Exercise description:
Pictures are to be left out, and only the lines below starting at the one with "Y54F, M55V and" and ending at the one with "## Design 3" are to be reproduced, each exactly, both ends included.

Task data:
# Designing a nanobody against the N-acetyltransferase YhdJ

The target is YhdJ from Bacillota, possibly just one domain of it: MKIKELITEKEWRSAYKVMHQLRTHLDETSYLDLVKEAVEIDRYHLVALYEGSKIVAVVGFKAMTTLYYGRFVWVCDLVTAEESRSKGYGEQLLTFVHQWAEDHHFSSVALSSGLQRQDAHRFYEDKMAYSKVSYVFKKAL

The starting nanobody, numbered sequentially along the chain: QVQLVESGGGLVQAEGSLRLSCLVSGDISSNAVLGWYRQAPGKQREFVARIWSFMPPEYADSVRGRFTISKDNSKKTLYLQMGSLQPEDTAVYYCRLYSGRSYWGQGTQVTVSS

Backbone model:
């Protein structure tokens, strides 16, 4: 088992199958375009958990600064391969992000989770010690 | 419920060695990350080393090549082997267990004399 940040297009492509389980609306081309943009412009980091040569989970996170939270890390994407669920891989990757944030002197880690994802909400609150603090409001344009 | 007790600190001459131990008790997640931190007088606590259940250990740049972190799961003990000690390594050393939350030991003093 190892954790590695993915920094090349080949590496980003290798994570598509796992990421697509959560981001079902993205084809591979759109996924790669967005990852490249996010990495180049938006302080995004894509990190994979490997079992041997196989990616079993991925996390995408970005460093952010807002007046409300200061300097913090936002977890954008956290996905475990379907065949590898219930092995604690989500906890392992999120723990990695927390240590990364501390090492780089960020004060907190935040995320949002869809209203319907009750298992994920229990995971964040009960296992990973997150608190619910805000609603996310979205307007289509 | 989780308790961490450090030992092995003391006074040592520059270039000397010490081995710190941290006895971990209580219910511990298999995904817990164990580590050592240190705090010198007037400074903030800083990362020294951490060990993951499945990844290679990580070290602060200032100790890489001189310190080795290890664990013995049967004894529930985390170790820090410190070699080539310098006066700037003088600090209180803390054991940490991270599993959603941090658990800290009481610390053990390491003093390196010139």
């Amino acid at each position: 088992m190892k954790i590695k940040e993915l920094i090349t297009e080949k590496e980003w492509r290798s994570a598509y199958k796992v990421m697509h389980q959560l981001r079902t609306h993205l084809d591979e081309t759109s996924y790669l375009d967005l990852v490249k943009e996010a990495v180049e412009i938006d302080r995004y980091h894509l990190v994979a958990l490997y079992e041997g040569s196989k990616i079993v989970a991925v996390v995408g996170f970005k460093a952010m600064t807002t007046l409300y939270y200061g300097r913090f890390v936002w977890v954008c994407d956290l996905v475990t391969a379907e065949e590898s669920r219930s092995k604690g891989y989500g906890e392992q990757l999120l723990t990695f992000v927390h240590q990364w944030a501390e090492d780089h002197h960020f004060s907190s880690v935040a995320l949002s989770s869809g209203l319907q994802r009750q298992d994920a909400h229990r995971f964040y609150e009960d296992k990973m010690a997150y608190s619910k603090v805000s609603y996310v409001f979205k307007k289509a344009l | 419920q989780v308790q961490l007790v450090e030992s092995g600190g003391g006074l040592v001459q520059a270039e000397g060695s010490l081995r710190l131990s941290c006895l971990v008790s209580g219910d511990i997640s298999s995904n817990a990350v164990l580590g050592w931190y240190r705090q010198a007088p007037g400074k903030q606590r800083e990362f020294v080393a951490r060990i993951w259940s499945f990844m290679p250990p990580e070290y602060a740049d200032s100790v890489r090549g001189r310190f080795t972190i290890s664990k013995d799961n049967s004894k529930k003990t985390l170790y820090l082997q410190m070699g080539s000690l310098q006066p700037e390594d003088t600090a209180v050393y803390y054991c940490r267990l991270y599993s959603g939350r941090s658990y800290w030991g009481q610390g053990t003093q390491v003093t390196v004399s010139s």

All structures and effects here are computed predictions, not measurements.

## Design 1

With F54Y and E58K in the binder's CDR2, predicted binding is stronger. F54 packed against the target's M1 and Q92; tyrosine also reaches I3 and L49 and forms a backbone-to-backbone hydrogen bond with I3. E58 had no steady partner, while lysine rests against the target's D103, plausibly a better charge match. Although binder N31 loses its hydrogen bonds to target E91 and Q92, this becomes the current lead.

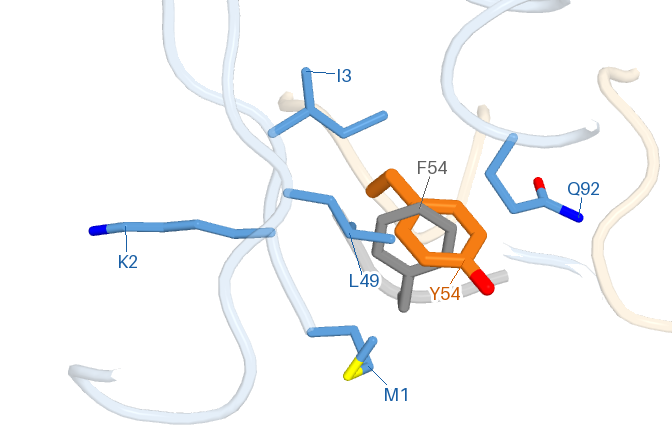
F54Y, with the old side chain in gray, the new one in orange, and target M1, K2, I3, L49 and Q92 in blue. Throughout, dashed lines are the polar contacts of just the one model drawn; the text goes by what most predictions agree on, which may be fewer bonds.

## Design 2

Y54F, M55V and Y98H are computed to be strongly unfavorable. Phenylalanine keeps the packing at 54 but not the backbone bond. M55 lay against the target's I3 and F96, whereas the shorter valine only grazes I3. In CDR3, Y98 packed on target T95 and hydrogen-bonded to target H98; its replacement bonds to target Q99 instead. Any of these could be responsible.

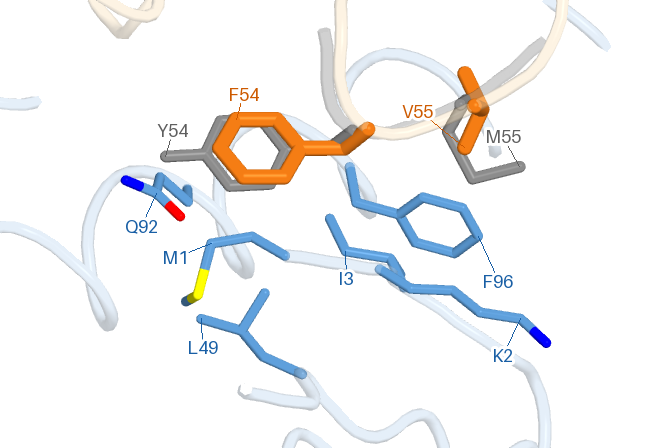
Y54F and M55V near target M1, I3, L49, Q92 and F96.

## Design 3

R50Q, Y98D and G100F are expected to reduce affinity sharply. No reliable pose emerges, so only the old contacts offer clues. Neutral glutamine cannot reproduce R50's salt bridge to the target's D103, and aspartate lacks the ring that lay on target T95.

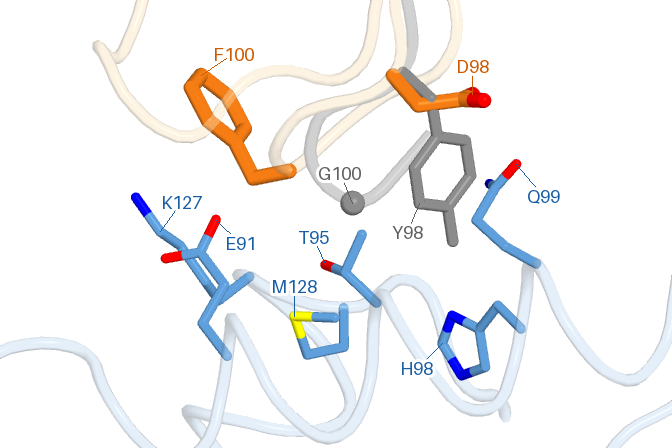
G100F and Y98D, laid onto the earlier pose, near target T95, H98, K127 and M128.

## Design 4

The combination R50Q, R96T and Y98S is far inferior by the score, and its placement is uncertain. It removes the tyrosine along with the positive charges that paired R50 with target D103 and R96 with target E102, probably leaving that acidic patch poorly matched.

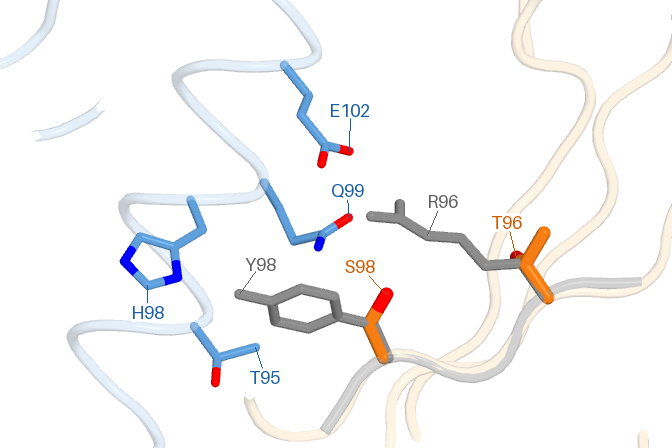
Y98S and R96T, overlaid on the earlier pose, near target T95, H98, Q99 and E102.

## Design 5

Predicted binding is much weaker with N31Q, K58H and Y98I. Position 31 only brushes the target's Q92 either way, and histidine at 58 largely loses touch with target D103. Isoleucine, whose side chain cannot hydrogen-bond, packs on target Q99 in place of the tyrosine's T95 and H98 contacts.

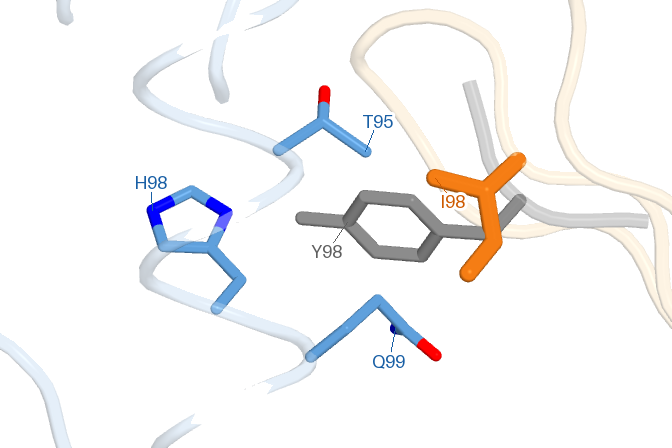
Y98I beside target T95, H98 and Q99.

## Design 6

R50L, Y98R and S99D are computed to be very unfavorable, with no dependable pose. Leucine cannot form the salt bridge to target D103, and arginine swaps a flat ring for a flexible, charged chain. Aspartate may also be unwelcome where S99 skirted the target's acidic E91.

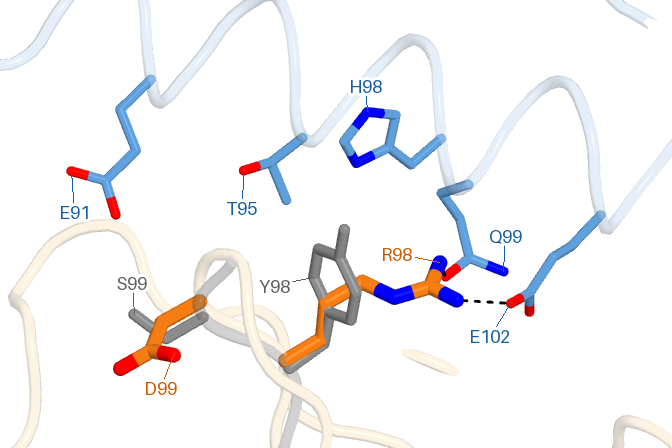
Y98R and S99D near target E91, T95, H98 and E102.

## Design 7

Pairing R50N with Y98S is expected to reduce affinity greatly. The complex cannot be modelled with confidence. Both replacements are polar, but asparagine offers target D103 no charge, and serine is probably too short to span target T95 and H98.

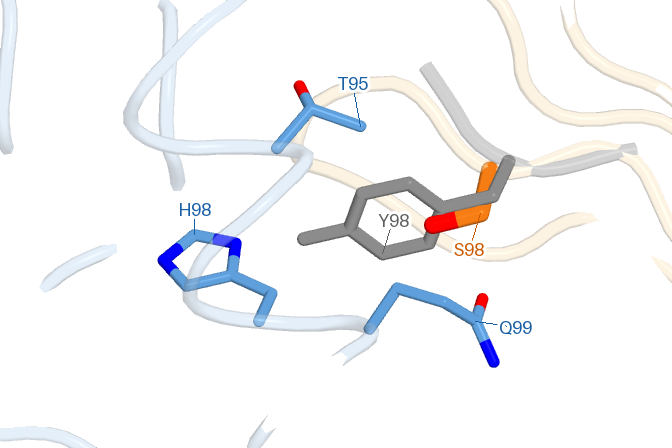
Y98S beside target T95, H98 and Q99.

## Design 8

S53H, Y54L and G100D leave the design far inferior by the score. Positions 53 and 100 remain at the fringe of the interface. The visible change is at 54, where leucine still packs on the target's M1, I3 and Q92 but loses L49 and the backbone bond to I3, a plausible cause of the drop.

Answer area:
Y54F, M55V and Y98H are computed to be strongly unfavorable. Phenylalanine keeps the packing at 54 but not the backbone bond. M55 lay against the target's I3 and F96, whereas the shorter valine only grazes I3. In CDR3, Y98 packed on target T95 and hydrogen-bonded to target H98; its replacement bonds to target Q99 instead. Any of these could be responsible.

Y54F and M55V near target M1, I3, L49, Q92 and F96.

## Design 3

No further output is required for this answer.